LISTED RECORDS: Begin
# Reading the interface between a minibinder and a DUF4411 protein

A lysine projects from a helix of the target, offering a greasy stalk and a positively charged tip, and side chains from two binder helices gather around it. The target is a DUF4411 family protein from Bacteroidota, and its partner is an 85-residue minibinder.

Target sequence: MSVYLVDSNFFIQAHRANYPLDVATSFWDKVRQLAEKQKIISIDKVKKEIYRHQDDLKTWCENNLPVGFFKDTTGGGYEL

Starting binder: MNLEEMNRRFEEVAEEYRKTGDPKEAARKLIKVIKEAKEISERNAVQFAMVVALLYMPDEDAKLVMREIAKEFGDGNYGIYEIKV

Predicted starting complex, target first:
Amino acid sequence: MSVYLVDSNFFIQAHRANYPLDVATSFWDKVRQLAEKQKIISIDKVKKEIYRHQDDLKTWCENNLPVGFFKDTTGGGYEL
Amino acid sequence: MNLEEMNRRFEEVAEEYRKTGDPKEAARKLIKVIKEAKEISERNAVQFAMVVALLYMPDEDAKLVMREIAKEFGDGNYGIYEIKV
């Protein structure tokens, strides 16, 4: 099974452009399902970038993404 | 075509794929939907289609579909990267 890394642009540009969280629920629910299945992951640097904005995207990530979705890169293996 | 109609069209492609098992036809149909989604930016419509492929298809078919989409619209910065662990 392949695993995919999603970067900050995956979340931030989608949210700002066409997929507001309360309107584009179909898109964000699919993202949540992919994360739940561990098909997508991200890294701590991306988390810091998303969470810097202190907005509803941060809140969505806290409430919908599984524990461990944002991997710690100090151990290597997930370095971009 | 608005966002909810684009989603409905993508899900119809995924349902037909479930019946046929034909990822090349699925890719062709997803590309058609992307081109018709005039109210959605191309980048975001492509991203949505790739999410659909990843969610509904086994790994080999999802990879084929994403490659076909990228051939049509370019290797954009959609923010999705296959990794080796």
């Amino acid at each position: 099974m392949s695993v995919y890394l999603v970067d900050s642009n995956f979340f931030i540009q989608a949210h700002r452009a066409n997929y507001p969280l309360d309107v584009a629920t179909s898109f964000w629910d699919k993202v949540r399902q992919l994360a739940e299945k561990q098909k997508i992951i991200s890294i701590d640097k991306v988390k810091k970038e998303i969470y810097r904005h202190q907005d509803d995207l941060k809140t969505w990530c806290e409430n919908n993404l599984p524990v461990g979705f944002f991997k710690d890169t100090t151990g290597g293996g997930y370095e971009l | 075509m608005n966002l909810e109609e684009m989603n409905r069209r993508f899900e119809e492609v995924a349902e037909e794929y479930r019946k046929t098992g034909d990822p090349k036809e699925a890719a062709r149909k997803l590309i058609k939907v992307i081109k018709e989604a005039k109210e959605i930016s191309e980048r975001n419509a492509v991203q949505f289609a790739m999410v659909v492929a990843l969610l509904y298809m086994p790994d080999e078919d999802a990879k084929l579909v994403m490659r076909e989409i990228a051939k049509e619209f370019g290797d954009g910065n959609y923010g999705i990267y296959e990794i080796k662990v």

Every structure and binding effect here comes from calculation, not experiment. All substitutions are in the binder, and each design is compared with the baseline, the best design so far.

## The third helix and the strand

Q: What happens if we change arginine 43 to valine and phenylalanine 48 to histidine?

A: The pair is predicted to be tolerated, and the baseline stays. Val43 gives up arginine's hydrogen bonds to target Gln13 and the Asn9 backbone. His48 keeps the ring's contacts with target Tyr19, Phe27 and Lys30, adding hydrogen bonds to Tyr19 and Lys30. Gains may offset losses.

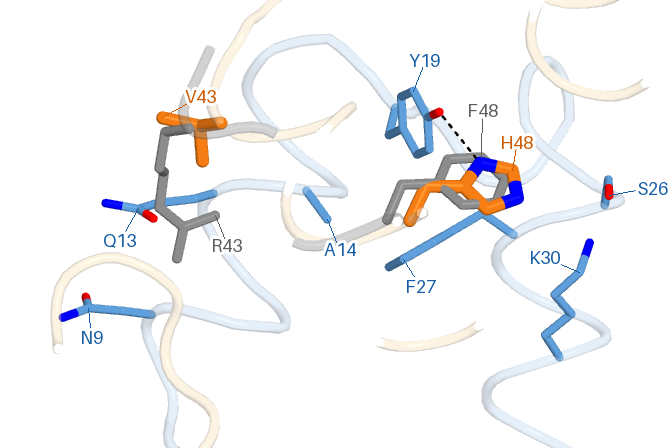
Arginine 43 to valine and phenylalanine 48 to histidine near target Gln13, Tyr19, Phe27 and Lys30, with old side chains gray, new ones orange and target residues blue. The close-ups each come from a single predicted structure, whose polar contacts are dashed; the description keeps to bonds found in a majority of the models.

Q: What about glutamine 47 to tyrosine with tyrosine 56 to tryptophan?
LISTED RECORDS: End
**TASK DETAILS**
With pictures excluded, output the listing above exactly as it stands.

**EXERCISE RESULT**
# Reading the interface between a minibinder and a DUF4411 protein

A lysine projects from a helix of the target, offering a greasy stalk and a positively charged tip, and side chains from two binder helices gather around it. The target is a DUF4411 family protein from Bacteroidota, and its partner is an 85-residue minibinder.

Target sequence: MSVYLVDSNFFIQAHRANYPLDVATSFWDKVRQLAEKQKIISIDKVKKEIYRHQDDLKTWCENNLPVGFFKDTTGGGYEL

Starting binder: MNLEEMNRRFEEVAEEYRKTGDPKEAARKLIKVIKEAKEISERNAVQFAMVVALLYMPDEDAKLVMREIAKEFGDGNYGIYEIKV

Predicted starting complex, target first:
Amino acid sequence: MSVYLVDSNFFIQAHRANYPLDVATSFWDKVRQLAEKQKIISIDKVKKEIYRHQDDLKTWCENNLPVGFFKDTTGGGYEL
Amino acid sequence: MNLEEMNRRFEEVAEEYRKTGDPKEAARKLIKVIKEAKEISERNAVQFAMVVALLYMPDEDAKLVMREIAKEFGDGNYGIYEIKV
């Protein structure tokens, strides 16, 4: 099974452009399902970038993404 | 075509794929939907289609579909990267 890394642009540009969280629920629910299945992951640097904005995207990530979705890169293996 | 109609069209492609098992036809149909989604930016419509492929298809078919989409619209910065662990 392949695993995919999603970067900050995956979340931030989608949210700002066409997929507001309360309107584009179909898109964000699919993202949540992919994360739940561990098909997508991200890294701590991306988390810091998303969470810097202190907005509803941060809140969505806290409430919908599984524990461990944002991997710690100090151990290597997930370095971009 | 608005966002909810684009989603409905993508899900119809995924349902037909479930019946046929034909990822090349699925890719062709997803590309058609992307081109018709005039109210959605191309980048975001492509991203949505790739999410659909990843969610509904086994790994080999999802990879084929994403490659076909990228051939049509370019290797954009959609923010999705296959990794080796």
């Amino acid at each position: 099974m392949s695993v995919y890394l999603v970067d900050s642009n995956f979340f931030i540009q989608a949210h700002r452009a066409n997929y507001p969280l309360d309107v584009a629920t179909s898109f964000w629910d699919k993202v949540r399902q992919l994360a739940e299945k561990q098909k997508i992951i991200s890294i701590d640097k991306v988390k810091k970038e998303i969470y810097r904005h202190q907005d509803d995207l941060k809140t969505w990530c806290e409430n919908n993404l599984p524990v461990g979705f944002f991997k710690d890169t100090t151990g290597g293996g997930y370095e971009l | 075509m608005n966002l909810e109609e684009m989603n409905r069209r993508f899900e119809e492609v995924a349902e037909e794929y479930r019946k046929t098992g034909d990822p090349k036809e699925a890719a062709r149909k997803l590309i058609k939907v992307i081109k018709e989604a005039k109210e959605i930016s191309e980048r975001n419509a492509v991203q949505f289609a790739m999410v659909v492929a990843l969610l509904y298809m086994p790994d080999e078919d999802a990879k084929l579909v994403m490659r076909e989409i990228a051939k049509e619209f370019g290797d954009g910065n959609y923010g999705i990267y296959e990794i080796k662990v």

Every structure and binding effect here comes from calculation, not experiment. All substitutions are in the binder, and each design is compared with the baseline, the best design so far.

## The third helix and the strand

Q: What happens if we change arginine 43 to valine and phenylalanine 48 to histidine?

A: The pair is predicted to be tolerated, and the baseline stays. Val43 gives up arginine's hydrogen bonds to target Gln13 and the Asn9 backbone. His48 keeps the ring's contacts with target Tyr19, Phe27 and Lys30, adding hydrogen bonds to Tyr19 and Lys30. Gains may offset losses.

Arginine 43 to valine and phenylalanine 48 to histidine near target Gln13, Tyr19, Phe27 and Lys30, with old side chains gray, new ones orange and target residues blue. The close-ups each come from a single predicted structure, whose polar contacts are dashed; the description keeps to bonds found in a majority of the models.

Q: What about glutamine 47 to tyrosine with tyrosine 56 to tryptophan?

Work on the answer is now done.